Gilles Bibeau - Halt to the Abuse of Globalization in the field of Mental Health (ASI 2012)
The notion of culture has been under attack in anthropology during the last decades. People have particularly denounced what appears as a double process of objectification: internally, when cultures are presented as coherent and homogeneous entities; externally, when societies and cultures are presented as well-bounded and clearly separated from one another. These critiques
have been formulated against a double horizon: (i) a historical one where colonization is analyzed as having produced a certain vision of the Otherness of the alien cultures: a vision built on processes of exoticization that facilitated the colonizer’s domination and the play of power relationships; and (ii) a transversal horizon with the current awareness of the power of
globalization forces including the importance of large-scale movements of populations, the circulation of images and products through trade and the media, and individuals’ concrete and imaginary travels throughout societies and cultures where they can live and imagine themselves as participating in multiple worlds. It is striking to see that at the very same moment when
anthropology was criticizing the notion of Culture, mental health clinicians and researchers seemed to have discovered Culture. However, most of them seem unaware of the traps that this notion entails. Cultures are generally heterogeneous, plural and paradoxical; they are infused and modulated by power relationships at the global and local levels. Individuals circulate between
various cultural worlds and often belong simultaneously to several of them. This paper will discuss the implications of a critical medical anthropology for global mental health.

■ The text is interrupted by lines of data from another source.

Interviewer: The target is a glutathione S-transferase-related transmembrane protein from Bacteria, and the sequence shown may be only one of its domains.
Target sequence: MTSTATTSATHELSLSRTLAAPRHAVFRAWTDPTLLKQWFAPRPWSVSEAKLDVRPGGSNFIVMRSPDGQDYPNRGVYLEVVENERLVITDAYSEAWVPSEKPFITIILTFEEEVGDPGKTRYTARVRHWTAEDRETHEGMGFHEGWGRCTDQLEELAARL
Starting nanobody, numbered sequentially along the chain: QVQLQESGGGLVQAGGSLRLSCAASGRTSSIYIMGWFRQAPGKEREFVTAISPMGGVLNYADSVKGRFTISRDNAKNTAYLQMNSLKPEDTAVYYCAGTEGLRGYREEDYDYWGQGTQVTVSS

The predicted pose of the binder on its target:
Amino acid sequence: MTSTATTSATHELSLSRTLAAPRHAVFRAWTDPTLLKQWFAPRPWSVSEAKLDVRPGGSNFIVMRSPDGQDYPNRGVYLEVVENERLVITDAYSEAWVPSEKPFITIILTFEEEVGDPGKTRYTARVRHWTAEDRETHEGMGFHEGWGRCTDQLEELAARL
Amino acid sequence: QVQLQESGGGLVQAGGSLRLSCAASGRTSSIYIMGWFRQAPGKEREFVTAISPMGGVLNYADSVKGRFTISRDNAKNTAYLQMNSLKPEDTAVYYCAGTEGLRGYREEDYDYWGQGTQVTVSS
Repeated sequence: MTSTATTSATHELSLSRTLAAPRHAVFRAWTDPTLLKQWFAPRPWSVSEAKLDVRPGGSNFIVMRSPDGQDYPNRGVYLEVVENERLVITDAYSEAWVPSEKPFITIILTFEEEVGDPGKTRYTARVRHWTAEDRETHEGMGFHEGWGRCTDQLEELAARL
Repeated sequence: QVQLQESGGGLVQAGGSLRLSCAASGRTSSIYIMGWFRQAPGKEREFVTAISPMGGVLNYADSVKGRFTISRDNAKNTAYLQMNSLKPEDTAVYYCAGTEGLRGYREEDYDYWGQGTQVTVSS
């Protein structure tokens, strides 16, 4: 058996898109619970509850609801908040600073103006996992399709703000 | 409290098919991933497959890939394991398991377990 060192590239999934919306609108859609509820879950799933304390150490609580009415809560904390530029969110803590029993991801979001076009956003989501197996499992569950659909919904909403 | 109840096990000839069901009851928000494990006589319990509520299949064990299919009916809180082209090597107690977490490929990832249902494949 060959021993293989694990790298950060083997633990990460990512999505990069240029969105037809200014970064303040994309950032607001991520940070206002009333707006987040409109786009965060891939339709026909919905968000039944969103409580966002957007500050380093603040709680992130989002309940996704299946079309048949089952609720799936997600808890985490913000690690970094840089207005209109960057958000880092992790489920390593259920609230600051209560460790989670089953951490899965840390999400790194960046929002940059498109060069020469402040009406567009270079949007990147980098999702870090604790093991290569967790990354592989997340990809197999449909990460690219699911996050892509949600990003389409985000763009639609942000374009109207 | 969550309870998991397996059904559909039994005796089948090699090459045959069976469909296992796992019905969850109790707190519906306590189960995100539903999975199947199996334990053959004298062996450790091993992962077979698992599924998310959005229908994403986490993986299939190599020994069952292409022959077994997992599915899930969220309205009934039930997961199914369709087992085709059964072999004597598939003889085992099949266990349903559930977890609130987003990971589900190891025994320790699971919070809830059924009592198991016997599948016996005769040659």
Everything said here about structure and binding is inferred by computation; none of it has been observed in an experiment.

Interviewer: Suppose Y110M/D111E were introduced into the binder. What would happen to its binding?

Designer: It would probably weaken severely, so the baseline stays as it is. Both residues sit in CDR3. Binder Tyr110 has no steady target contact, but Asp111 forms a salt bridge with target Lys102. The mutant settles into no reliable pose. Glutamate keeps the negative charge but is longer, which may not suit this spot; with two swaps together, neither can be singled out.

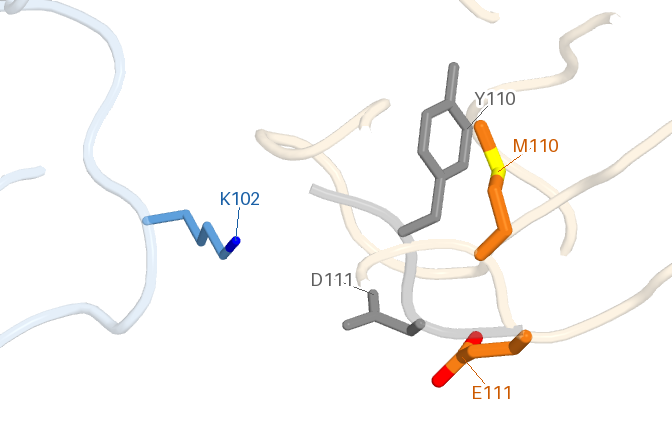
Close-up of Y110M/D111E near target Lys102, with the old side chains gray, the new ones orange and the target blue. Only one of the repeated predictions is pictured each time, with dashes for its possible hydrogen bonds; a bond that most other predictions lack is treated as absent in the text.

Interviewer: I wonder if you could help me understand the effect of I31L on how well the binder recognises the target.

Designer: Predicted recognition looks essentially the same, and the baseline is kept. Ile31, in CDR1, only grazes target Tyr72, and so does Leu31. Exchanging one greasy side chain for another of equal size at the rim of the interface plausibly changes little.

The “folie à trois” between global mental health, anthropology and psychiatry
Joop de Jong, Free University Amsterdam
Mitigating the global mental health gap is complicated by controversies around the need to address psychiatric versus psychosocial problems, the professional disciplines and societal sectors being involved, the collaboration between community, (non-) governmental and international actors, the applicability of “talking therapy”, the emphasis on vulnerability versus resilience, the way to deal with complex health systems and with culturally-diverse groups, or the question whether day-to-day care is different in times of disaster or political violence. This presentation will first argue that a public mental health paradigm may help to transcend many of these contradictions that often seem to be more relevant for professionals and scholars than for people coming to terms with their plight. Secondly, this presentation will elaborate the complementarity of a universalistic view of mental health versus local perceptions and expressions such as idioms of distress. The choice between these perspectives is highly relevant for the type of practitioners that is likely being involved in solving socio-psychological or more serious afflictions. This implicates a need for research into the efficacy of local healing methods and into the healers’ contribution to bridge the mental health gap. Thirdly, the perennial debate between universalism and relativism may be solved with cultural neuro-scientific and neuro-anthropological research. The paradigm of cultural neuroscience may help us refine our global psychiatric diagnostic classification system and assist in bridging the worlds of global mental health, anthropology, psychiatry and epidemiology.